# Work request:
Restate word for word the section of the entries that opens at the line containing "L13->K among the" and closes at the line containing "## 5. E6->L, L13->A, D61->Y", both lines kept, pictures dropped.

═════ Information provided ═════

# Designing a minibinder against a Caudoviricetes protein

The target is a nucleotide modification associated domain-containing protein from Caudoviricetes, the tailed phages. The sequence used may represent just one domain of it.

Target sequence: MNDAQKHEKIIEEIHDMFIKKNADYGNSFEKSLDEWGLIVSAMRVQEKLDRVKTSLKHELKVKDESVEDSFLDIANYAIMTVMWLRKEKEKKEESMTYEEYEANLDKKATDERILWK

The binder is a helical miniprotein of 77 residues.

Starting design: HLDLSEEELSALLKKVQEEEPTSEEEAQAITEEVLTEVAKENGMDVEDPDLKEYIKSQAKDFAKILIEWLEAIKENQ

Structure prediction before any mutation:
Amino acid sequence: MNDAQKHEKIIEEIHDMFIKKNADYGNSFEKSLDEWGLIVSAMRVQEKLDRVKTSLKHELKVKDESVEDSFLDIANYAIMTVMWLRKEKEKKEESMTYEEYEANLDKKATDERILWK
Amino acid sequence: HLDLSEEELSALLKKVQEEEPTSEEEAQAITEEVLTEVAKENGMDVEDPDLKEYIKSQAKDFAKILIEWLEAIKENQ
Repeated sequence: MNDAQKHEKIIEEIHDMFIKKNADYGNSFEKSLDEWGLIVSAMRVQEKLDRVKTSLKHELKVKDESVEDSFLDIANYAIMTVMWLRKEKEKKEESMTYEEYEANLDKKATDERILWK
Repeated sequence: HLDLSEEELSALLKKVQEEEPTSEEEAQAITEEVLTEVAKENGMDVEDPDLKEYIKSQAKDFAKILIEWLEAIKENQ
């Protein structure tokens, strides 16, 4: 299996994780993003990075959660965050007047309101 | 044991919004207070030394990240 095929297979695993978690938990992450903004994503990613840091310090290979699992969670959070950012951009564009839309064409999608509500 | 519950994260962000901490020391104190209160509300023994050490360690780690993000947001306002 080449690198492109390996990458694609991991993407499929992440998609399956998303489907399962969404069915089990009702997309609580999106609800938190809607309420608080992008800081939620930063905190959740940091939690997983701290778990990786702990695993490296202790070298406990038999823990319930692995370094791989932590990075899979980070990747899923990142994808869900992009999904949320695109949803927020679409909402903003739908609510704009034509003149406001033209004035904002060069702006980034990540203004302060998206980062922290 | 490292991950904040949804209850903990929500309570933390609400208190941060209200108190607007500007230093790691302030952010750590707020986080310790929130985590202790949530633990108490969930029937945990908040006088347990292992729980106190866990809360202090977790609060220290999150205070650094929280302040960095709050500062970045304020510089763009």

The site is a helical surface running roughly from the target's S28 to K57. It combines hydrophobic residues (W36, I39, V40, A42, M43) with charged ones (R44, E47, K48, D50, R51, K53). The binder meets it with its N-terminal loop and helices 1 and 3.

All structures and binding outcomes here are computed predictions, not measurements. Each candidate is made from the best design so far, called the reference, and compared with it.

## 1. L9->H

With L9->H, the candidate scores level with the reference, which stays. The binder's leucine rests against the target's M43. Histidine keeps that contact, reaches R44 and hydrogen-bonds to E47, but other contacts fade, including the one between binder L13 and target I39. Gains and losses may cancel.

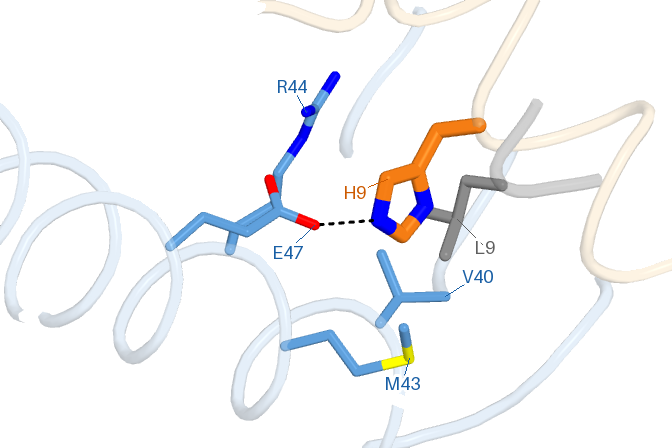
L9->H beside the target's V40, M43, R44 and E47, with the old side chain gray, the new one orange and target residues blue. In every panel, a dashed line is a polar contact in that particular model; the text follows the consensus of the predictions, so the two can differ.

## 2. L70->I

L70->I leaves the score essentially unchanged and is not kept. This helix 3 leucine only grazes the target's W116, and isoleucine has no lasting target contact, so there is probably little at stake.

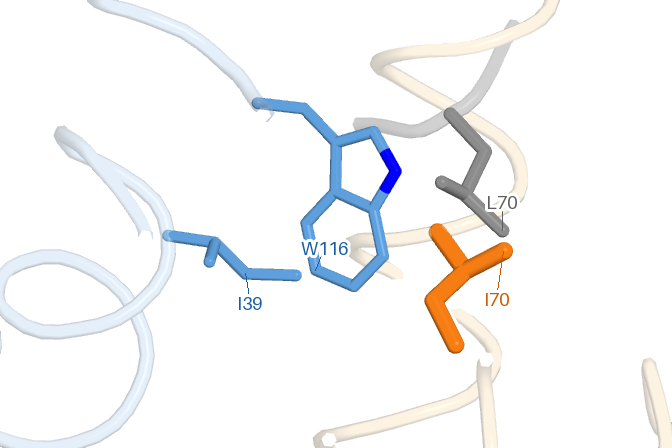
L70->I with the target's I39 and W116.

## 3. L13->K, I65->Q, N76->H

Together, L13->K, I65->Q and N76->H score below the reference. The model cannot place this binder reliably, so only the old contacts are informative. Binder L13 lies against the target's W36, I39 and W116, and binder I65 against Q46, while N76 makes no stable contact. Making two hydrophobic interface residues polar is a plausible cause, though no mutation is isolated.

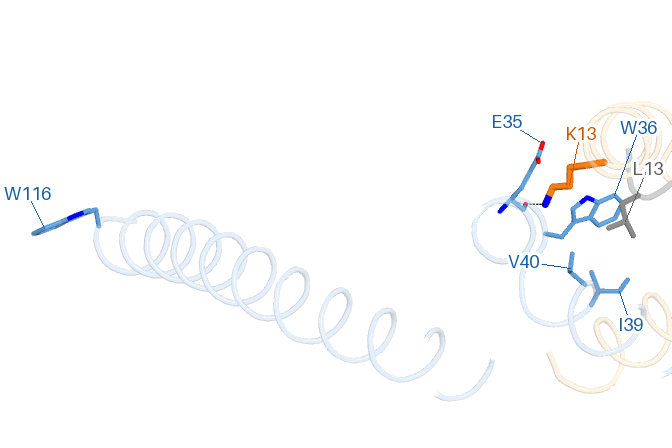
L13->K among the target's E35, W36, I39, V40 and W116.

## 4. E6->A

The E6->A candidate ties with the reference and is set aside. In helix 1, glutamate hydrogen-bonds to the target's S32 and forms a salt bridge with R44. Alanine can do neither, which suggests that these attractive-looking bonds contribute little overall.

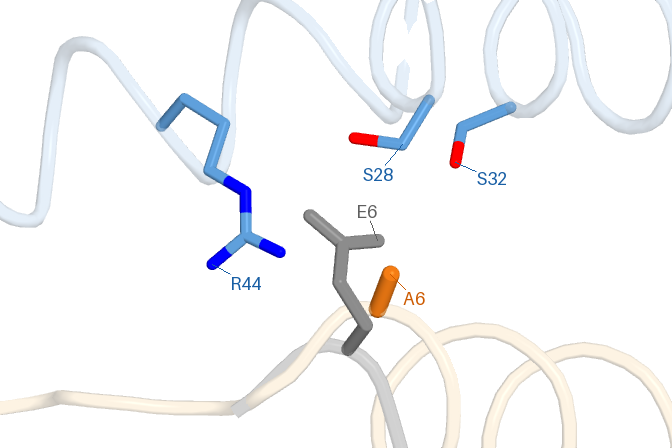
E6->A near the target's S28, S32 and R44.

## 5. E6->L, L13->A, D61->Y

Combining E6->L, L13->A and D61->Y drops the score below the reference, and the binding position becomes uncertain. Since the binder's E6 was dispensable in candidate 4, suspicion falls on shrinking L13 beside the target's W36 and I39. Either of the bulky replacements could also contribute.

═════

# Reply to the task:
L13->K among the target's E35, W36, I39, V40 and W116.

## 4. E6->A

The E6->A candidate ties with the reference and is set aside. In helix 1, glutamate hydrogen-bonds to the target's S32 and forms a salt bridge with R44. Alanine can do neither, which suggests that these attractive-looking bonds contribute little overall.

E6->A near the target's S28, S32 and R44.

## 5. E6->L, L13->A, D61->Y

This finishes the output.